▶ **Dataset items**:

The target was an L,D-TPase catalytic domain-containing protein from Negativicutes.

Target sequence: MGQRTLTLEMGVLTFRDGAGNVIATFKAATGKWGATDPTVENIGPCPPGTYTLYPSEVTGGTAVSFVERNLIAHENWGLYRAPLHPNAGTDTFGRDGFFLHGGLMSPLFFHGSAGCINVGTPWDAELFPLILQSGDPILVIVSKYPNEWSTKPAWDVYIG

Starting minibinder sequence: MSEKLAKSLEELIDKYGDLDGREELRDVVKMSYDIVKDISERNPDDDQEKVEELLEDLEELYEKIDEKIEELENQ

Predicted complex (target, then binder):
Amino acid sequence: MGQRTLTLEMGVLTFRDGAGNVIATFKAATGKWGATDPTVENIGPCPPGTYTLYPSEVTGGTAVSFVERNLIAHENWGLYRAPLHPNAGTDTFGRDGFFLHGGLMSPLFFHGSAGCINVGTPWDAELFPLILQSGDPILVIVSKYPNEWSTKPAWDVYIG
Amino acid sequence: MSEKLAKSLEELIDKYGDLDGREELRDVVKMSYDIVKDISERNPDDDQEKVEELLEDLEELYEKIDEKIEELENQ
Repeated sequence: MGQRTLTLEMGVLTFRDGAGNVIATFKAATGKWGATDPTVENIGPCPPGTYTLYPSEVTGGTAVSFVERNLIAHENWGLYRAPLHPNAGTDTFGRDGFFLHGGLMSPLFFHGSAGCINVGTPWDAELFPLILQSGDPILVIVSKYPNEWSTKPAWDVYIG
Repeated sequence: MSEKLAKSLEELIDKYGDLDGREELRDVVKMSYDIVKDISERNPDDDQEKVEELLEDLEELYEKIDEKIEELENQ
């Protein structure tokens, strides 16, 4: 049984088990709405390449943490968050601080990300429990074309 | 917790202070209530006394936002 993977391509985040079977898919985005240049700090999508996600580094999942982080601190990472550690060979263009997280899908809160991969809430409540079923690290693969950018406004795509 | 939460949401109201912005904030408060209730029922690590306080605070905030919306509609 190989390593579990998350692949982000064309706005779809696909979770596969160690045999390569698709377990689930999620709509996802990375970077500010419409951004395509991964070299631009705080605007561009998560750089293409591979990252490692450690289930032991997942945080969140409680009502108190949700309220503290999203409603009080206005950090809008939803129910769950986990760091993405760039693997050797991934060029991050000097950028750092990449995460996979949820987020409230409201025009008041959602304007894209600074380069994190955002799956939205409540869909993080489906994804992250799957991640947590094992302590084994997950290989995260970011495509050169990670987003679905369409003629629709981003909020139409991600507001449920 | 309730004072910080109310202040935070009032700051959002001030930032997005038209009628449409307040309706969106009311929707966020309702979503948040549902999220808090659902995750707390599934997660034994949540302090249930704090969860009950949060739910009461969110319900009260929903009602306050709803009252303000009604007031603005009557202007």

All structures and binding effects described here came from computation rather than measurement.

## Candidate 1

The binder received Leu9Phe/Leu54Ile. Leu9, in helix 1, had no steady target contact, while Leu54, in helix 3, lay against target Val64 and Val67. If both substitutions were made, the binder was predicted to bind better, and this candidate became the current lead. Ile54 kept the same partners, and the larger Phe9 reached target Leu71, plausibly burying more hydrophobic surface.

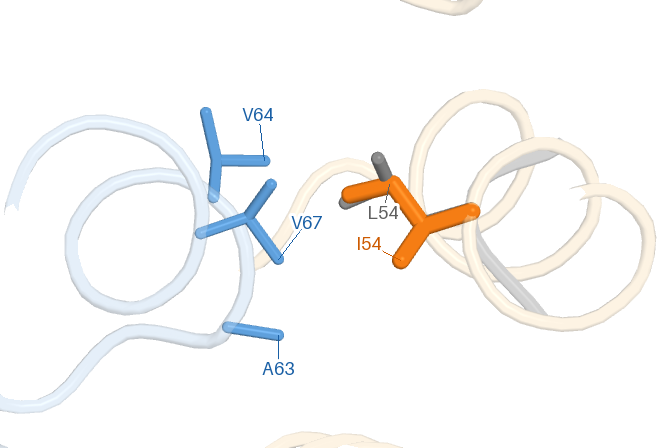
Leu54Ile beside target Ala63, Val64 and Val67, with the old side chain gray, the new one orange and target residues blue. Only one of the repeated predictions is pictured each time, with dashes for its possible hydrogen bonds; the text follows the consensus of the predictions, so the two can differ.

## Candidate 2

▶ **ASSIGNMENT**:
Copy whichever lines above contain the string "Amino".

▶ **WRITTEN SOLUTION**:
Amino acid sequence: MGQRTLTLEMGVLTFRDGAGNVIATFKAATGKWGATDPTVENIGPCPPGTYTLYPSEVTGGTAVSFVERNLIAHENWGLYRAPLHPNAGTDTFGRDGFFLHGGLMSPLFFHGSAGCINVGTPWDAELFPLILQSGDPILVIVSKYPNEWSTKPAWDVYIG
Amino acid sequence: MSEKLAKSLEELIDKYGDLDGREELRDVVKMSYDIVKDISERNPDDDQEKVEELLEDLEELYEKIDEKIEELENQ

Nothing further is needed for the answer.